▸ **Work order**:
Provide a verbatim copy of all the records below, leaving the images out.
──────────
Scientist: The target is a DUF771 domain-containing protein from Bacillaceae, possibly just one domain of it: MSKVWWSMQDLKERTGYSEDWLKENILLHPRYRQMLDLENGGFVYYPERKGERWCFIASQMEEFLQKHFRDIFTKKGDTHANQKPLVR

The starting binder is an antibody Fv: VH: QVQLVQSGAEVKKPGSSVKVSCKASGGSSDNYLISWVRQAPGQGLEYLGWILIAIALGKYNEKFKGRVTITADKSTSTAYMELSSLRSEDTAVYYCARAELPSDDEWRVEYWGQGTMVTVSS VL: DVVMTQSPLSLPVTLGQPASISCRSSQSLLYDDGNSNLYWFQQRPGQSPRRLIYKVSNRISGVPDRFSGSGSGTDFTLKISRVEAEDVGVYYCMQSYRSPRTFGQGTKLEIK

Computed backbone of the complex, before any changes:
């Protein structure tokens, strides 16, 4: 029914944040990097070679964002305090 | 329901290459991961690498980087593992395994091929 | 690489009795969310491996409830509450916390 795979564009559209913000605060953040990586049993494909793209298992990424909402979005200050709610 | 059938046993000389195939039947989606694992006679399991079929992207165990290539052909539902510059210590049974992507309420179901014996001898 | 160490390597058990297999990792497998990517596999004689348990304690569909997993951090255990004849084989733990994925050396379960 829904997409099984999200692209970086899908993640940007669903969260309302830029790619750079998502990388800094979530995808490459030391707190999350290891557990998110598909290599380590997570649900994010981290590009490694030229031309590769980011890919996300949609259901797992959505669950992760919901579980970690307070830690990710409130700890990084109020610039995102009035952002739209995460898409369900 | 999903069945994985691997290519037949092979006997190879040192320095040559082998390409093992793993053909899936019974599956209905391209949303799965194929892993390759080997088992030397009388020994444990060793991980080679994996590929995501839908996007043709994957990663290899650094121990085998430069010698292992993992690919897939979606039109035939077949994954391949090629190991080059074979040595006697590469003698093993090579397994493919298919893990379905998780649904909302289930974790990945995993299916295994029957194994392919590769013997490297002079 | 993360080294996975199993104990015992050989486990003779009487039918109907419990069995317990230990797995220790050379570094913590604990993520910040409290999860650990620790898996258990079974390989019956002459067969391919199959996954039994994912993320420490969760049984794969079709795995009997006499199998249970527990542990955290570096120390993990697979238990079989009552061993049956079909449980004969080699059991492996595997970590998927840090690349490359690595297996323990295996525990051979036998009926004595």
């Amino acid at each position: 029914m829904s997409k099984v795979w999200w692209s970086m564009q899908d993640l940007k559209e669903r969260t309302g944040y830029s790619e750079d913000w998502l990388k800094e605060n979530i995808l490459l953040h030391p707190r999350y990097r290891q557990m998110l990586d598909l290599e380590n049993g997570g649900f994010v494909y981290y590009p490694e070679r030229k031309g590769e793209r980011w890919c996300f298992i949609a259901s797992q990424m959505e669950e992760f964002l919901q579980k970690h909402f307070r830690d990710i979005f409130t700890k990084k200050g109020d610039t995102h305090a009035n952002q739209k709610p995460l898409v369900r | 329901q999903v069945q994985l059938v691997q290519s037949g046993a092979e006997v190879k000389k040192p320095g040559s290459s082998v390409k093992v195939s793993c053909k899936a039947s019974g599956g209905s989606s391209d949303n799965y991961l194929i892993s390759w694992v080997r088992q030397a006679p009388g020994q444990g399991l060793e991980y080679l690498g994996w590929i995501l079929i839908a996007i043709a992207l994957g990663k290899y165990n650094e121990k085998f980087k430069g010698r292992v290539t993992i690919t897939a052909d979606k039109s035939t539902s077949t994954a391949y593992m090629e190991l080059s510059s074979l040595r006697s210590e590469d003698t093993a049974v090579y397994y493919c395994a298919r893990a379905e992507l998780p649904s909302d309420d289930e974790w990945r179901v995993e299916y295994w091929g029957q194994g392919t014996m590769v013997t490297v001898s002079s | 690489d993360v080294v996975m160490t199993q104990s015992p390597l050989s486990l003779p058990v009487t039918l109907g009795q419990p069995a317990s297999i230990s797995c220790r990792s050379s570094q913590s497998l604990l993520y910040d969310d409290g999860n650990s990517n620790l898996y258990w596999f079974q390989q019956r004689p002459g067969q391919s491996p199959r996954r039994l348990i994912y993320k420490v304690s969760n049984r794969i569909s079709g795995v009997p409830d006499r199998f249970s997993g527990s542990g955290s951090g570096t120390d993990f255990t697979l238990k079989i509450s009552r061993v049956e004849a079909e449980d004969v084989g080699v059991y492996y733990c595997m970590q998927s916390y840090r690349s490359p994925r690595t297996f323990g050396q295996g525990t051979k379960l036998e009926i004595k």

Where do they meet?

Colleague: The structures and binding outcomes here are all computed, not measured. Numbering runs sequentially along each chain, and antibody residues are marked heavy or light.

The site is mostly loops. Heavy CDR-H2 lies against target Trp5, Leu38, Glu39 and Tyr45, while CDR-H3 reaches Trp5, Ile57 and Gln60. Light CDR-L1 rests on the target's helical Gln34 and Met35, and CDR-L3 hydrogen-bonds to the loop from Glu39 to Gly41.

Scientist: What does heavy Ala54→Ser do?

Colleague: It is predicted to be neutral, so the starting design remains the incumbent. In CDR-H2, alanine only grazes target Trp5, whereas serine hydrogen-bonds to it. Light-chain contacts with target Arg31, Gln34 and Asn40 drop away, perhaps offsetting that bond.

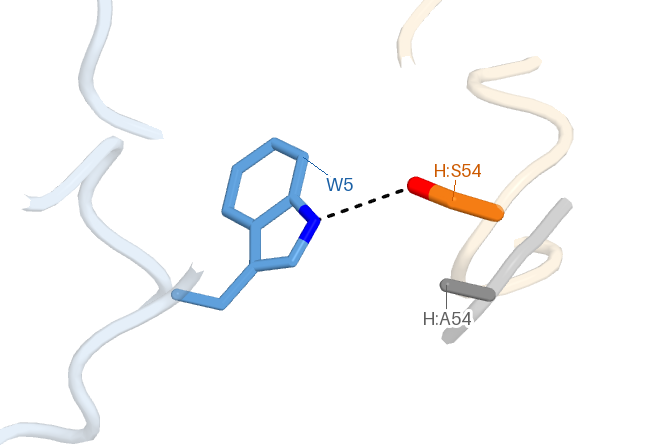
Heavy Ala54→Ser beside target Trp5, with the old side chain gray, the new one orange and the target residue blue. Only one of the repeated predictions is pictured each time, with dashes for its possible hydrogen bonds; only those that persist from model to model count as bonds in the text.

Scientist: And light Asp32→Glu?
──────────
▸ **Answer space**:
Scientist: The target is a DUF771 domain-containing protein from Bacillaceae, possibly just one domain of it: MSKVWWSMQDLKERTGYSEDWLKENILLHPRYRQMLDLENGGFVYYPERKGERWCFIASQMEEFLQKHFRDIFTKKGDTHANQKPLVR

The starting binder is an antibody Fv: VH: QVQLVQSGAEVKKPGSSVKVSCKASGGSSDNYLISWVRQAPGQGLEYLGWILIAIALGKYNEKFKGRVTITADKSTSTAYMELSSLRSEDTAVYYCARAELPSDDEWRVEYWGQGTMVTVSS VL: DVVMTQSPLSLPVTLGQPASISCRSSQSLLYDDGNSNLYWFQQRPGQSPRRLIYKVSNRISGVPDRFSGSGSGTDFTLKISRVEAEDVGVYYCMQSYRSPRTFGQGTKLEIK

Computed backbone of the complex, before any changes:
């Protein structure tokens, strides 16, 4: 029914944040990097070679964002305090 | 329901290459991961690498980087593992395994091929 | 690489009795969310491996409830509450916390 795979564009559209913000605060953040990586049993494909793209298992990424909402979005200050709610 | 059938046993000389195939039947989606694992006679399991079929992207165990290539052909539902510059210590049974992507309420179901014996001898 | 160490390597058990297999990792497998990517596999004689348990304690569909997993951090255990004849084989733990994925050396379960 829904997409099984999200692209970086899908993640940007669903969260309302830029790619750079998502990388800094979530995808490459030391707190999350290891557990998110598909290599380590997570649900994010981290590009490694030229031309590769980011890919996300949609259901797992959505669950992760919901579980970690307070830690990710409130700890990084109020610039995102009035952002739209995460898409369900 | 999903069945994985691997290519037949092979006997190879040192320095040559082998390409093992793993053909899936019974599956209905391209949303799965194929892993390759080997088992030397009388020994444990060793991980080679994996590929995501839908996007043709994957990663290899650094121990085998430069010698292992993992690919897939979606039109035939077949994954391949090629190991080059074979040595006697590469003698093993090579397994493919298919893990379905998780649904909302289930974790990945995993299916295994029957194994392919590769013997490297002079 | 993360080294996975199993104990015992050989486990003779009487039918109907419990069995317990230990797995220790050379570094913590604990993520910040409290999860650990620790898996258990079974390989019956002459067969391919199959996954039994994912993320420490969760049984794969079709795995009997006499199998249970527990542990955290570096120390993990697979238990079989009552061993049956079909449980004969080699059991492996595997970590998927840090690349490359690595297996323990295996525990051979036998009926004595």
């Amino acid at each position: 029914m829904s997409k099984v795979w999200w692209s970086m564009q899908d993640l940007k559209e669903r969260t309302g944040y830029s790619e750079d913000w998502l990388k800094e605060n979530i995808l490459l953040h030391p707190r999350y990097r290891q557990m998110l990586d598909l290599e380590n049993g997570g649900f994010v494909y981290y590009p490694e070679r030229k031309g590769e793209r980011w890919c996300f298992i949609a259901s797992q990424m959505e669950e992760f964002l919901q579980k970690h909402f307070r830690d990710i979005f409130t700890k990084k200050g109020d610039t995102h305090a009035n952002q739209k709610p995460l898409v369900r | 329901q999903v069945q994985l059938v691997q290519s037949g046993a092979e006997v190879k000389k040192p320095g040559s290459s082998v390409k093992v195939s793993c053909k899936a039947s019974g599956g209905s989606s391209d949303n799965y991961l194929i892993s390759w694992v080997r088992q030397a006679p009388g020994q444990g399991l060793e991980y080679l690498g994996w590929i995501l079929i839908a996007i043709a992207l994957g990663k290899y165990n650094e121990k085998f980087k430069g010698r292992v290539t993992i690919t897939a052909d979606k039109s035939t539902s077949t994954a391949y593992m090629e190991l080059s510059s074979l040595r006697s210590e590469d003698t093993a049974v090579y397994y493919c395994a298919r893990a379905e992507l998780p649904s909302d309420d289930e974790w990945r179901v995993e299916y295994w091929g029957q194994g392919t014996m590769v013997t490297v001898s002079s | 690489d993360v080294v996975m160490t199993q104990s015992p390597l050989s486990l003779p058990v009487t039918l109907g009795q419990p069995a317990s297999i230990s797995c220790r990792s050379s570094q913590s497998l604990l993520y910040d969310d409290g999860n650990s990517n620790l898996y258990w596999f079974q390989q019956r004689p002459g067969q391919s491996p199959r996954r039994l348990i994912y993320k420490v304690s969760n049984r794969i569909s079709g795995v009997p409830d006499r199998f249970s997993g527990s542990g955290s951090g570096t120390d993990f255990t697979l238990k079989i509450s009552r061993v049956e004849a079909e449980d004969v084989g080699v059991y492996y733990c595997m970590q998927s916390y840090r690349s490359p994925r690595t297996f323990g050396q295996g525990t051979k379960l036998e009926i004595k």

Where do they meet?

Colleague: The structures and binding outcomes here are all computed, not measured. Numbering runs sequentially along each chain, and antibody residues are marked heavy or light.

The site is mostly loops. Heavy CDR-H2 lies against target Trp5, Leu38, Glu39 and Tyr45, while CDR-H3 reaches Trp5, Ile57 and Gln60. Light CDR-L1 rests on the target's helical Gln34 and Met35, and CDR-L3 hydrogen-bonds to the loop from Glu39 to Gly41.

Scientist: What does heavy Ala54→Ser do?

Colleague: It is predicted to be neutral, so the starting design remains the incumbent. In CDR-H2, alanine only grazes target Trp5, whereas serine hydrogen-bonds to it. Light-chain contacts with target Arg31, Gln34 and Asn40 drop away, perhaps offsetting that bond.

Heavy Ala54→Ser beside target Trp5, with the old side chain gray, the new one orange and the target residue blue. Only one of the repeated predictions is pictured each time, with dashes for its possible hydrogen bonds; only those that persist from model to model count as bonds in the text.

Scientist: And light Asp32→Glu?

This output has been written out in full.